**Task instructions:**
Give the records back exactly as written, but without the images.

**Available data:**
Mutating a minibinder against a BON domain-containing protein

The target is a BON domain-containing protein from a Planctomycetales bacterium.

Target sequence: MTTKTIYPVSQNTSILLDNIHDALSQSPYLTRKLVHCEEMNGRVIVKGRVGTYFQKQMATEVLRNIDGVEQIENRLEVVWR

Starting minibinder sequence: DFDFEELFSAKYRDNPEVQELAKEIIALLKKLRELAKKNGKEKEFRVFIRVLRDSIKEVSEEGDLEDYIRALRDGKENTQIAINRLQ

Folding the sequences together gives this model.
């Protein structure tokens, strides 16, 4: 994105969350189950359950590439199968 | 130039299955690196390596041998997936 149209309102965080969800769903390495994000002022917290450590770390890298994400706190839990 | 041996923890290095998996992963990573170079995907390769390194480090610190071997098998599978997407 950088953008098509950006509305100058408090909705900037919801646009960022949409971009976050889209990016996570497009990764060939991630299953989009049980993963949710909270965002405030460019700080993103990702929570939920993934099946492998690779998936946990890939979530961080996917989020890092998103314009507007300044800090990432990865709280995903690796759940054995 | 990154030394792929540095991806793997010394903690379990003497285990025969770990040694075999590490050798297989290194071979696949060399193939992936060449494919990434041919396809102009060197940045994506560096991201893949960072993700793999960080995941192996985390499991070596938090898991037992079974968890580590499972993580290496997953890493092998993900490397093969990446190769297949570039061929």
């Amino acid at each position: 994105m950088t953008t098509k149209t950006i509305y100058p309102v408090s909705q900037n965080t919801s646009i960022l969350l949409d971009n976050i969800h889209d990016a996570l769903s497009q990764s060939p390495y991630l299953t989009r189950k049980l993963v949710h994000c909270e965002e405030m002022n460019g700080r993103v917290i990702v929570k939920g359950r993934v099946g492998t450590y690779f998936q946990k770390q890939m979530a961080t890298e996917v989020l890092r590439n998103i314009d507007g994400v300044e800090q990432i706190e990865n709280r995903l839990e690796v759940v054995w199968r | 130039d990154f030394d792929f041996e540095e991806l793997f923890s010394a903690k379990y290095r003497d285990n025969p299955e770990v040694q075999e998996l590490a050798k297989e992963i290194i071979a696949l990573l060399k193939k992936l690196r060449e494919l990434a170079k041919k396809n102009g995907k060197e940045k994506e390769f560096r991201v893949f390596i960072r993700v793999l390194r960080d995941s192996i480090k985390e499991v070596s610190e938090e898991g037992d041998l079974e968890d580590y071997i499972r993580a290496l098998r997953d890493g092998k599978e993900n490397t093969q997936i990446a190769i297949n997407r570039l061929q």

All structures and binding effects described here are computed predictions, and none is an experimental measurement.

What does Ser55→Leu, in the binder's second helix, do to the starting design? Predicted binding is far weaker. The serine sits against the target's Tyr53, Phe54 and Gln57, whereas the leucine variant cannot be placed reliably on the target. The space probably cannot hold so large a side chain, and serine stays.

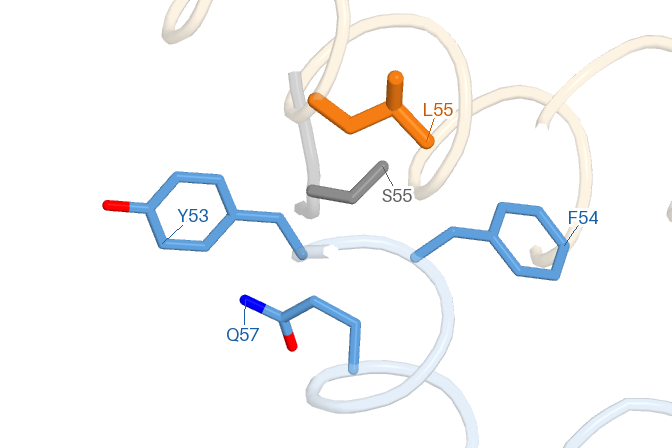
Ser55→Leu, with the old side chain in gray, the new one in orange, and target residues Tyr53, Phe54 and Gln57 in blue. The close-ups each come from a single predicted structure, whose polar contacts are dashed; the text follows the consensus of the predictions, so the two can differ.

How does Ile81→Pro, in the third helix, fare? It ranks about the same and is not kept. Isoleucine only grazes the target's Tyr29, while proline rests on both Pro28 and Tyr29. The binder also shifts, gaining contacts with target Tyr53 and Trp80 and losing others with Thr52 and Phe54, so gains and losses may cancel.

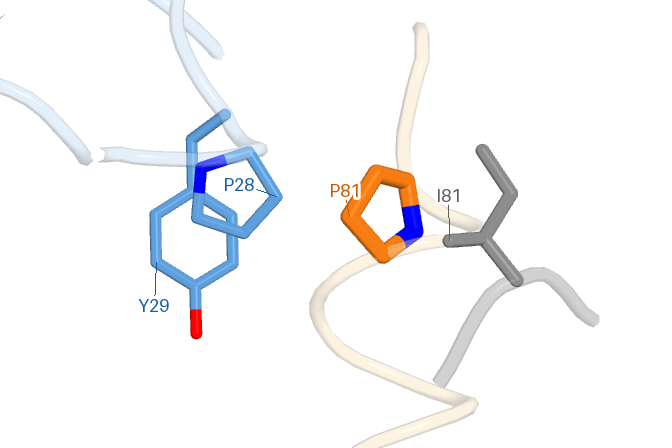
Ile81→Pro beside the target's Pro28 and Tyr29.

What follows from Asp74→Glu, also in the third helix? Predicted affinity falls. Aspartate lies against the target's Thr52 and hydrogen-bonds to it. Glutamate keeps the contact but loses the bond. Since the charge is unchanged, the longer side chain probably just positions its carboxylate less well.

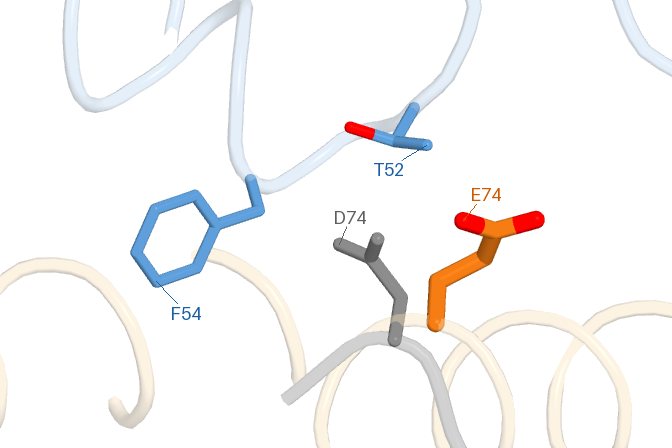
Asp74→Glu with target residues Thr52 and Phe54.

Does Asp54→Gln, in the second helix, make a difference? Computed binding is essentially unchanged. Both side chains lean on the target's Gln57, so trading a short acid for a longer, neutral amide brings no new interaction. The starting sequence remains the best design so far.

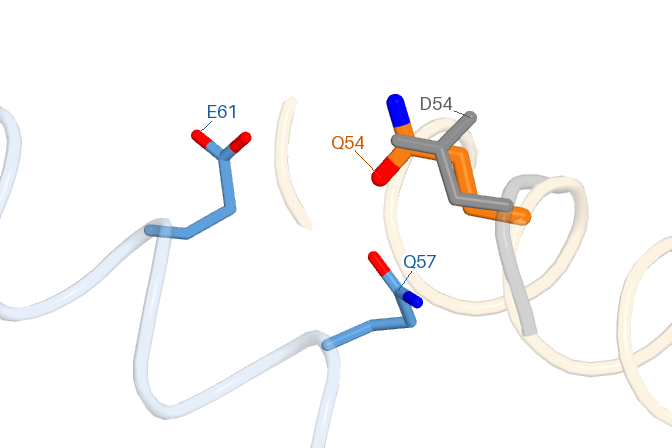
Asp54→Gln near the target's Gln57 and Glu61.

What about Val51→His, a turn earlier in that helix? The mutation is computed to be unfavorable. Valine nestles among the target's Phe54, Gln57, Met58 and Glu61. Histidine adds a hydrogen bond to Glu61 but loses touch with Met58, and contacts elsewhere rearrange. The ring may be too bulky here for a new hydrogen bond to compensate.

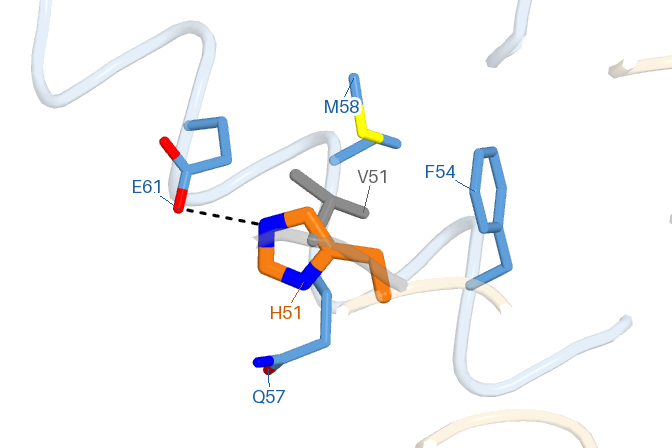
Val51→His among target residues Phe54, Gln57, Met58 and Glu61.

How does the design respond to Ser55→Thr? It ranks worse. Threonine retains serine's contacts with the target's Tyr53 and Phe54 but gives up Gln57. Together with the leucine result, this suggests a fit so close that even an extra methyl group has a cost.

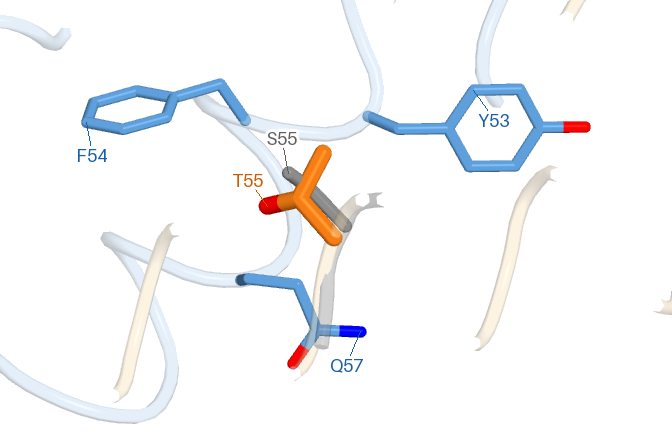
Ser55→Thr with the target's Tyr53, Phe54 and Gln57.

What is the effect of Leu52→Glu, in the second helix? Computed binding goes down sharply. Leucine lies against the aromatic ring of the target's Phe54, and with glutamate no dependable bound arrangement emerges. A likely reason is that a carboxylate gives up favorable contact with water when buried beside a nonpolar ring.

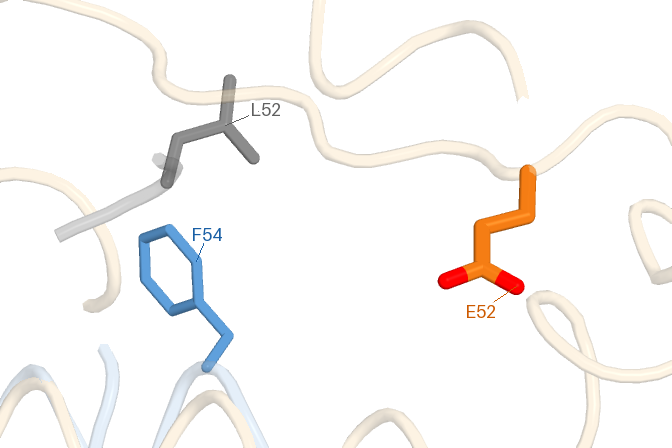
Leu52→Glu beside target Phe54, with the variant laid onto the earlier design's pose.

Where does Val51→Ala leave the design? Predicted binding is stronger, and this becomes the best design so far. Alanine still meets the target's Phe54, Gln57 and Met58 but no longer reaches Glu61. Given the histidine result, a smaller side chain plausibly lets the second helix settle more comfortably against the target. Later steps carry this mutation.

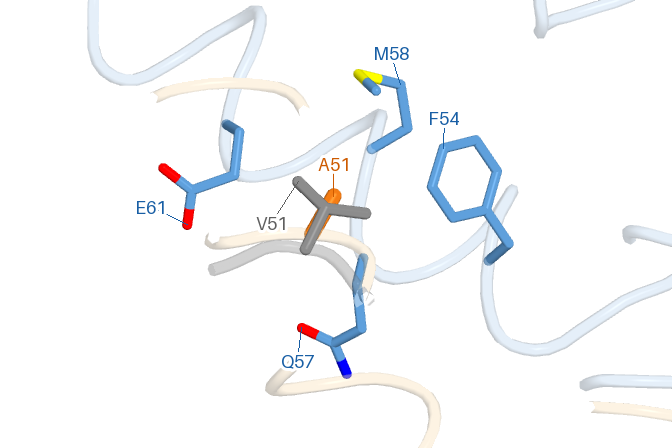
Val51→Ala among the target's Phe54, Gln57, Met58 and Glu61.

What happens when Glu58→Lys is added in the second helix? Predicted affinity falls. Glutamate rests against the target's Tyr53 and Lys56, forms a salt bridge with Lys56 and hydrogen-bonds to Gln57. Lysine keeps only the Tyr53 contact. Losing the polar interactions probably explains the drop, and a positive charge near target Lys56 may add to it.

**Result:**
Mutating a minibinder against a BON domain-containing protein

The target is a BON domain-containing protein from a Planctomycetales bacterium.

Target sequence: MTTKTIYPVSQNTSILLDNIHDALSQSPYLTRKLVHCEEMNGRVIVKGRVGTYFQKQMATEVLRNIDGVEQIENRLEVVWR

Starting minibinder sequence: DFDFEELFSAKYRDNPEVQELAKEIIALLKKLRELAKKNGKEKEFRVFIRVLRDSIKEVSEEGDLEDYIRALRDGKENTQIAINRLQ

Folding the sequences together gives this model.
């Protein structure tokens, strides 16, 4: 994105969350189950359950590439199968 | 130039299955690196390596041998997936 149209309102965080969800769903390495994000002022917290450590770390890298994400706190839990 | 041996923890290095998996992963990573170079995907390769390194480090610190071997098998599978997407 950088953008098509950006509305100058408090909705900037919801646009960022949409971009976050889209990016996570497009990764060939991630299953989009049980993963949710909270965002405030460019700080993103990702929570939920993934099946492998690779998936946990890939979530961080996917989020890092998103314009507007300044800090990432990865709280995903690796759940054995 | 990154030394792929540095991806793997010394903690379990003497285990025969770990040694075999590490050798297989290194071979696949060399193939992936060449494919990434041919396809102009060197940045994506560096991201893949960072993700793999960080995941192996985390499991070596938090898991037992079974968890580590499972993580290496997953890493092998993900490397093969990446190769297949570039061929």
């Amino acid at each position: 994105m950088t953008t098509k149209t950006i509305y100058p309102v408090s909705q900037n965080t919801s646009i960022l969350l949409d971009n976050i969800h889209d990016a996570l769903s497009q990764s060939p390495y991630l299953t989009r189950k049980l993963v949710h994000c909270e965002e405030m002022n460019g700080r993103v917290i990702v929570k939920g359950r993934v099946g492998t450590y690779f998936q946990k770390q890939m979530a961080t890298e996917v989020l890092r590439n998103i314009d507007g994400v300044e800090q990432i706190e990865n709280r995903l839990e690796v759940v054995w199968r | 130039d990154f030394d792929f041996e540095e991806l793997f923890s010394a903690k379990y290095r003497d285990n025969p299955e770990v040694q075999e998996l590490a050798k297989e992963i290194i071979a696949l990573l060399k193939k992936l690196r060449e494919l990434a170079k041919k396809n102009g995907k060197e940045k994506e390769f560096r991201v893949f390596i960072r993700v793999l390194r960080d995941s192996i480090k985390e499991v070596s610190e938090e898991g037992d041998l079974e968890d580590y071997i499972r993580a290496l098998r997953d890493g092998k599978e993900n490397t093969q997936i990446a190769i297949n997407r570039l061929q």

All structures and binding effects described here are computed predictions, and none is an experimental measurement.

What does Ser55→Leu, in the binder's second helix, do to the starting design? Predicted binding is far weaker. The serine sits against the target's Tyr53, Phe54 and Gln57, whereas the leucine variant cannot be placed reliably on the target. The space probably cannot hold so large a side chain, and serine stays.

Ser55→Leu, with the old side chain in gray, the new one in orange, and target residues Tyr53, Phe54 and Gln57 in blue. The close-ups each come from a single predicted structure, whose polar contacts are dashed; the text follows the consensus of the predictions, so the two can differ.

How does Ile81→Pro, in the third helix, fare? It ranks about the same and is not kept. Isoleucine only grazes the target's Tyr29, while proline rests on both Pro28 and Tyr29. The binder also shifts, gaining contacts with target Tyr53 and Trp80 and losing others with Thr52 and Phe54, so gains and losses may cancel.

Ile81→Pro beside the target's Pro28 and Tyr29.

What follows from Asp74→Glu, also in the third helix? Predicted affinity falls. Aspartate lies against the target's Thr52 and hydrogen-bonds to it. Glutamate keeps the contact but loses the bond. Since the charge is unchanged, the longer side chain probably just positions its carboxylate less well.

Asp74→Glu with target residues Thr52 and Phe54.

Does Asp54→Gln, in the second helix, make a difference? Computed binding is essentially unchanged. Both side chains lean on the target's Gln57, so trading a short acid for a longer, neutral amide brings no new interaction. The starting sequence remains the best design so far.

Asp54→Gln near the target's Gln57 and Glu61.

What about Val51→His, a turn earlier in that helix? The mutation is computed to be unfavorable. Valine nestles among the target's Phe54, Gln57, Met58 and Glu61. Histidine adds a hydrogen bond to Glu61 but loses touch with Met58, and contacts elsewhere rearrange. The ring may be too bulky here for a new hydrogen bond to compensate.

Val51→His among target residues Phe54, Gln57, Met58 and Glu61.

How does the design respond to Ser55→Thr? It ranks worse. Threonine retains serine's contacts with the target's Tyr53 and Phe54 but gives up Gln57. Together with the leucine result, this suggests a fit so close that even an extra methyl group has a cost.

Ser55→Thr with the target's Tyr53, Phe54 and Gln57.

What is the effect of Leu52→Glu, in the second helix? Computed binding goes down sharply. Leucine lies against the aromatic ring of the target's Phe54, and with glutamate no dependable bound arrangement emerges. A likely reason is that a carboxylate gives up favorable contact with water when buried beside a nonpolar ring.

Leu52→Glu beside target Phe54, with the variant laid onto the earlier design's pose.

Where does Val51→Ala leave the design? Predicted binding is stronger, and this becomes the best design so far. Alanine still meets the target's Phe54, Gln57 and Met58 but no longer reaches Glu61. Given the histidine result, a smaller side chain plausibly lets the second helix settle more comfortably against the target. Later steps carry this mutation.

Val51→Ala among the target's Phe54, Gln57, Met58 and Glu61.

What happens when Glu58→Lys is added in the second helix? Predicted affinity falls. Glutamate rests against the target's Tyr53 and Lys56, forms a salt bridge with Lys56 and hydrogen-bonds to Gln57. Lysine keeps only the Tyr53 contact. Losing the polar interactions probably explains the drop, and a positive charge near target Lys56 may add to it.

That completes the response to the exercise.